Bvlgari Roma Finissimo 

Case : 18K pink or yellow gold or steel, sapphire back, crown set with a ceramic dot, water-resistant to 30m Diameter : 41mm Movement : mechanical manual-winding (ultra-thin Caliber BVL 128, 65h power reserve), adorned with Côtes de Genève motif and circular graining Functions : hours, minutes, small seconds, power reserve on the back Dial : black lacquered for the “collectors” version in yellow gold, opaline silver-toned for the pink gold version, polished black lacquered for the steel version Strap : black alligator leather, pin buckle in yellow or rose gold or steel Limited series : 100-piece yellow gold edition

For the past two years, the helm of the Bvlgari ship has been entrusted to captain Jean-Christophe Babin, CEO of the Bvlgari Group, who has placed his watchmaking and industrial experience as well as his marketing flair in the service of all skills exercised by the cult brand. The repercussions on ladies’ and men’s watch collections are proving impressive, with a range that has been considerably reinforced. Between the brand’s thinnest tourbillon and the 40th anniversary of the Bvlgari Roma line, this tireless traveller who divides his time between Rome and the shores of Lake Geneva agreed to answer a few questions for GMT.

 

In what respect would you say the new Bvlgari collections mark a turning point in the brand’s watchmaking history ?

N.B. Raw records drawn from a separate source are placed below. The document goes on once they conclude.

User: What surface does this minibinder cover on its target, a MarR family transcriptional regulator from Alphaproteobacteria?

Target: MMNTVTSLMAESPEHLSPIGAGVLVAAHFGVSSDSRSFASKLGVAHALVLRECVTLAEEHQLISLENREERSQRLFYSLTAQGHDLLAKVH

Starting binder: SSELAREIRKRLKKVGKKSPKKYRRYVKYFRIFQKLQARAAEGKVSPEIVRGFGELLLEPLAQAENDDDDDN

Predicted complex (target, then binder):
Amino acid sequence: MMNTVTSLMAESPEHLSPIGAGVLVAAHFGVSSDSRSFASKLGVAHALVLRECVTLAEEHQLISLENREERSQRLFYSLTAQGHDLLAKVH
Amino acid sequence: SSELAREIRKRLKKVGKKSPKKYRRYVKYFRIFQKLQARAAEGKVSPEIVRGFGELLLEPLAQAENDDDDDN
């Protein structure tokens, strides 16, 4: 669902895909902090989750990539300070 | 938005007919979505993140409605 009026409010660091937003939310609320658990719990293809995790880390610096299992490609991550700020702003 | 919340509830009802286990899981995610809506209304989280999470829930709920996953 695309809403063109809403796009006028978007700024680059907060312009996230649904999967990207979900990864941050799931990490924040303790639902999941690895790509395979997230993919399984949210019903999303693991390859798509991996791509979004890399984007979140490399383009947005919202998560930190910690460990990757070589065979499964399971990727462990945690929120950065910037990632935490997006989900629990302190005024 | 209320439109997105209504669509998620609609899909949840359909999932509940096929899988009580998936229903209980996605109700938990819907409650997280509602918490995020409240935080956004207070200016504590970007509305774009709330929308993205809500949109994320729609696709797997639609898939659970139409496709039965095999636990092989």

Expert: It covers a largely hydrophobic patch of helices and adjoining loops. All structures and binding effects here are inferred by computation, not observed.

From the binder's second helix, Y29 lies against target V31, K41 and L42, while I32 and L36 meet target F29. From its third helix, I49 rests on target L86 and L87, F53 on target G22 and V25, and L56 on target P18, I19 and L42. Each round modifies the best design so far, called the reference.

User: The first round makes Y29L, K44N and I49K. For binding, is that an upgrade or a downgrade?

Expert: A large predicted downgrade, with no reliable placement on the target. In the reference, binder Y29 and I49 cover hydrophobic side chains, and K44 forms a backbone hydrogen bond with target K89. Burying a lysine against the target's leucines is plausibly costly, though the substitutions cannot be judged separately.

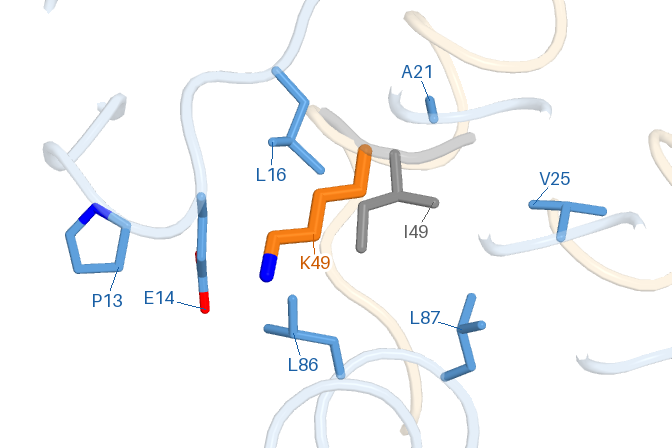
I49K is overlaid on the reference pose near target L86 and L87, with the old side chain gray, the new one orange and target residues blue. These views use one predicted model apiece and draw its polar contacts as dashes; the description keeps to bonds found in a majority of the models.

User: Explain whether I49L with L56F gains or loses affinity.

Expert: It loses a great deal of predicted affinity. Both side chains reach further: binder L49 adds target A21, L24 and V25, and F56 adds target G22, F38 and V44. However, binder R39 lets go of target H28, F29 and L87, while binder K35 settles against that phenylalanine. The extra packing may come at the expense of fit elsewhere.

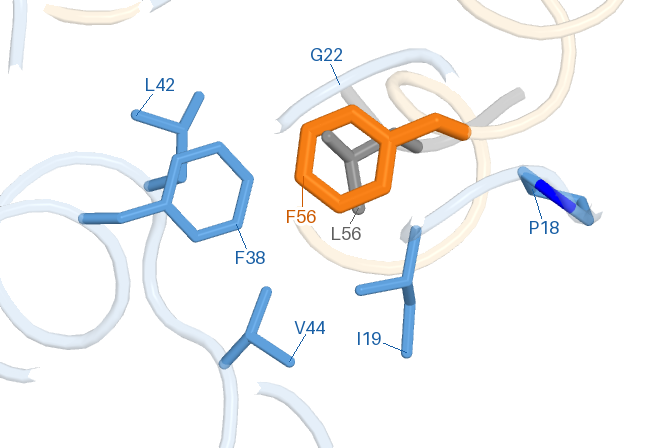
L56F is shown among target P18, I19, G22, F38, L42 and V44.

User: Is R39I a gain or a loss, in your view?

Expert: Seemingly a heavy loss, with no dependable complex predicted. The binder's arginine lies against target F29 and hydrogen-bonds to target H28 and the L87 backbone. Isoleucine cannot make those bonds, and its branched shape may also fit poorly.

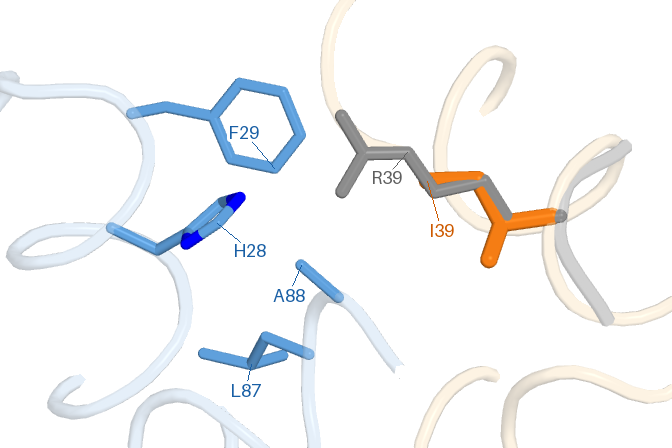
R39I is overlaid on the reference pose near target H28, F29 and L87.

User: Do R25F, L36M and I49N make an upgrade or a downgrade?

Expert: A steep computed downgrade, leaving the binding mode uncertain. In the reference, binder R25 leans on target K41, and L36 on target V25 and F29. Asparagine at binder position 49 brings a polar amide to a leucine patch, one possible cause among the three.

From sport to Haute Horlogerie through smart and classic watches, Bvlgari now offers men a complete portfolio of luxury watches. This also applies to women since the launch of Lvcea (Editor’s Note : see page 19), which powerfully marks Bvlgari’s entry into the main luxury women’s watch segment (3,500 – 30,000€). The latter was previously rather sparsely covered with a strongly structured Bvlgari-Bvlgari that tended to polarize opinions with its logo on the bezel, as well as a Serpenti watch that is by nature rather segment-specific. Lvcea enables Bvlgari to add the universal pillar of an extremely sophisticated and feminine watch designed from scratch for women and for them alone. They now have a chance of daily wearing the finest Bvlgari design codes in a watch exuding a distinctly global seduction that is nonetheless global in terms of its sophistication. Finally, Diva rounds off our range in the field of ladies’ jewelry watches in terms of both style and pricing in relation to the existing Astrale and Serpenti collections.

 

Which new 2015 models would you recommend to women ?

For daytime wear, the new Lvcea 36mm in steel with a diamond-set dial ; and for evenings, the new Serpenti Scaglie jewelry watch.

 

And which 2015 new releases are your tips for men ?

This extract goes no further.